To evaluate the independent influences of individual disease markers, it is convenient to transform the parameters in $\boldsymbol{\beta}$ using the one-to-one linear transformation 

$$\hat{\boldsymbol{\gamma}} = \frac{\hat{\boldsymbol{\beta}} \mathbf{L}}{M/2}.$$
Here $\mathbf{L}$ is an $M \times K$ contrast matrix such that the entries are -1 if disease marker $k$ is absent for disease subtype $m$ and 1 if disease marker $k$ is present for disease subtype $m$. $\boldsymbol{\gamma}$ is then the $(P+1) \times K$ matrix of parameters that reflect the independent effects of distinct disease markers. Each element of the $\boldsymbol{\gamma}$ parameters represents the average of differences in log odds ratios between disease subtypes defined by different levels of the $k$th disease marker with respect to the $p$th risk factor when the other disease markers are held constant. Variance estimates corresponding to each $\hat{\gamma}_{pk}$ are obtained using

$$\widehat{var}(\hat{\gamma}_{pk}) = \left(\frac{M}{2}\right)^{-2} \mathbf{L}_{\boldsymbol{\cdot} k}^T \widehat{cov}(\hat{\boldsymbol{\beta}}_{p \boldsymbol{\cdot}}^T) \mathbf{L}_{\boldsymbol{\cdot} k}$$
where $\mathbf{L}_{\boldsymbol{\cdot} k}$ is the $k$th column of the $\mathbf{L}$ matrix and the estimated variance-covariance matrix $\widehat{cov}(\hat{\boldsymbol{\beta}}_{p \boldsymbol{\cdot}})$ for each risk factor $p$ is obtained directly from the polytomous logistic regression model. 

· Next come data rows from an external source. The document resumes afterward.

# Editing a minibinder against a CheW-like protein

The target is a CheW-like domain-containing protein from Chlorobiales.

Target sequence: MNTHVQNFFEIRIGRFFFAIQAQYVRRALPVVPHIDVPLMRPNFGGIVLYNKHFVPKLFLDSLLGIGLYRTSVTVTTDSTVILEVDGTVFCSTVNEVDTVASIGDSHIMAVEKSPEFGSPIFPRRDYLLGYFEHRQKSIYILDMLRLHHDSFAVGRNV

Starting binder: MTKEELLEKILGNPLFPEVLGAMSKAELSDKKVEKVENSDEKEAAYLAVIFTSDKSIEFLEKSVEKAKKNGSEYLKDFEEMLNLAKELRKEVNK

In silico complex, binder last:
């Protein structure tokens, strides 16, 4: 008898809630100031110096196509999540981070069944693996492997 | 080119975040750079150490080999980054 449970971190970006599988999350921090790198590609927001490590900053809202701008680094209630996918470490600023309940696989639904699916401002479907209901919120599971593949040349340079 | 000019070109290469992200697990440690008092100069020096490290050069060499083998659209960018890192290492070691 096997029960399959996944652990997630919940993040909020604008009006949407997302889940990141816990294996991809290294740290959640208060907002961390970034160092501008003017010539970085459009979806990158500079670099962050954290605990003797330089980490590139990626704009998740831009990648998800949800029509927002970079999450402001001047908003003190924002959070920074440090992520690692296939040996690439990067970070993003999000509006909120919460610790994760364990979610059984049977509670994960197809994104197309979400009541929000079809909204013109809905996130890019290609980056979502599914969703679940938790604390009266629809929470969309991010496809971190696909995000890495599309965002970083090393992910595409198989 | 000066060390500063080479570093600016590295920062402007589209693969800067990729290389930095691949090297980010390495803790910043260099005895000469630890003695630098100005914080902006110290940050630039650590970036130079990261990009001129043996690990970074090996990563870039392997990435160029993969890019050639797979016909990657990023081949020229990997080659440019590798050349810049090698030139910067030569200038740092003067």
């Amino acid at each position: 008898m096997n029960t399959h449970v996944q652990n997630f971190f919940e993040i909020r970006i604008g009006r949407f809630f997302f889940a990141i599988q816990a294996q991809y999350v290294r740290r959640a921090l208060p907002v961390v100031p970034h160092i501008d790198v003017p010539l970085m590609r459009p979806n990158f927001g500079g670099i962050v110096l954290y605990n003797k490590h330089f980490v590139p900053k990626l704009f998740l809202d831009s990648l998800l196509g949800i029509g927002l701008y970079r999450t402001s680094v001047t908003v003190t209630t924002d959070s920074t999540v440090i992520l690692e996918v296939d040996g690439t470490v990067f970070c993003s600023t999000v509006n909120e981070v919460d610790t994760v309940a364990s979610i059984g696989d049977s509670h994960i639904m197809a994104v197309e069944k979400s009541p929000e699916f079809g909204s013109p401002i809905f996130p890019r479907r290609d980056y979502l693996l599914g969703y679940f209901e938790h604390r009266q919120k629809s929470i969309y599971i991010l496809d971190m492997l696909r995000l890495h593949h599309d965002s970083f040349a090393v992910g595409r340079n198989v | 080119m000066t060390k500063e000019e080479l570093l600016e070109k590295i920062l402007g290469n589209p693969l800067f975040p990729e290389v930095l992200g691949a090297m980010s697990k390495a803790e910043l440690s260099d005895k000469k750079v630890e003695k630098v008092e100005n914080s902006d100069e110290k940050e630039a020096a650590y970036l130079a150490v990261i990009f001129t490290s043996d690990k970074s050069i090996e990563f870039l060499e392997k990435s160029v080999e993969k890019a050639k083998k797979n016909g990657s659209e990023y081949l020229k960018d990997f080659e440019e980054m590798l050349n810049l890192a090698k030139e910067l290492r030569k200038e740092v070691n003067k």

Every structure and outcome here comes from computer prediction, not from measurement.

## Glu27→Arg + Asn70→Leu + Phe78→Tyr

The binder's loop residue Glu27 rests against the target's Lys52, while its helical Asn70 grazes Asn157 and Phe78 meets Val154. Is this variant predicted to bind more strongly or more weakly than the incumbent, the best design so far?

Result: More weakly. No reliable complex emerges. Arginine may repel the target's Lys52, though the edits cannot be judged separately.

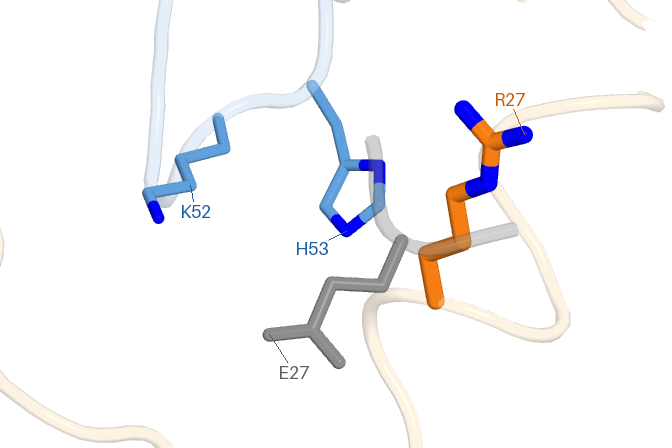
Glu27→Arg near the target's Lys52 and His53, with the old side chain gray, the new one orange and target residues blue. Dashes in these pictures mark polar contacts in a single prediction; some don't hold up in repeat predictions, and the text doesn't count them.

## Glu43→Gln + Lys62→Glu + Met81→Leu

Hypothesis tests for the question of whether a risk factor effect differs across levels of each individual disease marker of which the disease subtypes are comprised can be conducted separately for each combination of risk factor $p$ and disease marker $k$ using a Wald test of the hypothesis 

$$H_{0_{{\gamma_{pk}}}}: \gamma_{pk} = 0.$$
Using the `subtype_data` simulated dataset, we can examine the influence of risk factors `x1`, `x2`, and `x3` on the two individual disease markers `marker1` and `marker2`. These two binary disease markers will be cross-classified to form four disease subtypes that will be used as the outcome in the polytomous logistic regression model to obtain the $\hat{\boldsymbol{\beta}}$ estimates, which are then transformed in order to obtain estimates and hypothesis tests related to the individual disease markers.

```{r}
library(riskclustr)

mod2 <- eh_test_marker(
  markers = list("marker1", "marker2"),
  factors = list("x1", "x2", "x3"),
  case = "case",
  data = subtype_data)
```

See the function [documentation](https://www.emilyzabor.com/riskclustr/reference/eh_test_marker.html) for details of function arguments.  

The resulting estimates $\hat{\boldsymbol{\gamma}}$ can be accessed with

```{r eval = FALSE}
mod2$gamma
```


```{r echo = FALSE}
knitr::kable(mod2$gamma)
```

the associated standard deviation estimates $\sqrt{\widehat{var}(\hat{\boldsymbol{\gamma}})}$ with

```{r eval = FALSE}
mod2$gamma_se
```


```{r echo = FALSE}
knitr::kable(mod2$gamma_se)
```

and the associated p-values with 

```{r eval = FALSE}
mod2$gamma_pval
```


```{r echo = FALSE}
knitr::kable(mod2$gamma_pval)
```

An overall formatted dataframe containing the $\hat{\boldsymbol{\gamma}} \Big(\sqrt{\widehat{var}(\hat{\boldsymbol{\gamma}})}\Big)$ and p-values to test the null hypotheses $H_{0_{\gamma_{pk}}}$ can be obtained as

```{r eval = FALSE}
mod2$gamma_se_p
```


```{r echo = FALSE}
knitr::kable(mod2$gamma_se_p)
```

The estimates and heterogeneity p-values for disease subtypes formed by cross-classifying these individual disease markers can also be accessed in objects `beta_se_p` and `or_ci_p`, as described in the section on [Pre-specified subtypes](#subtype).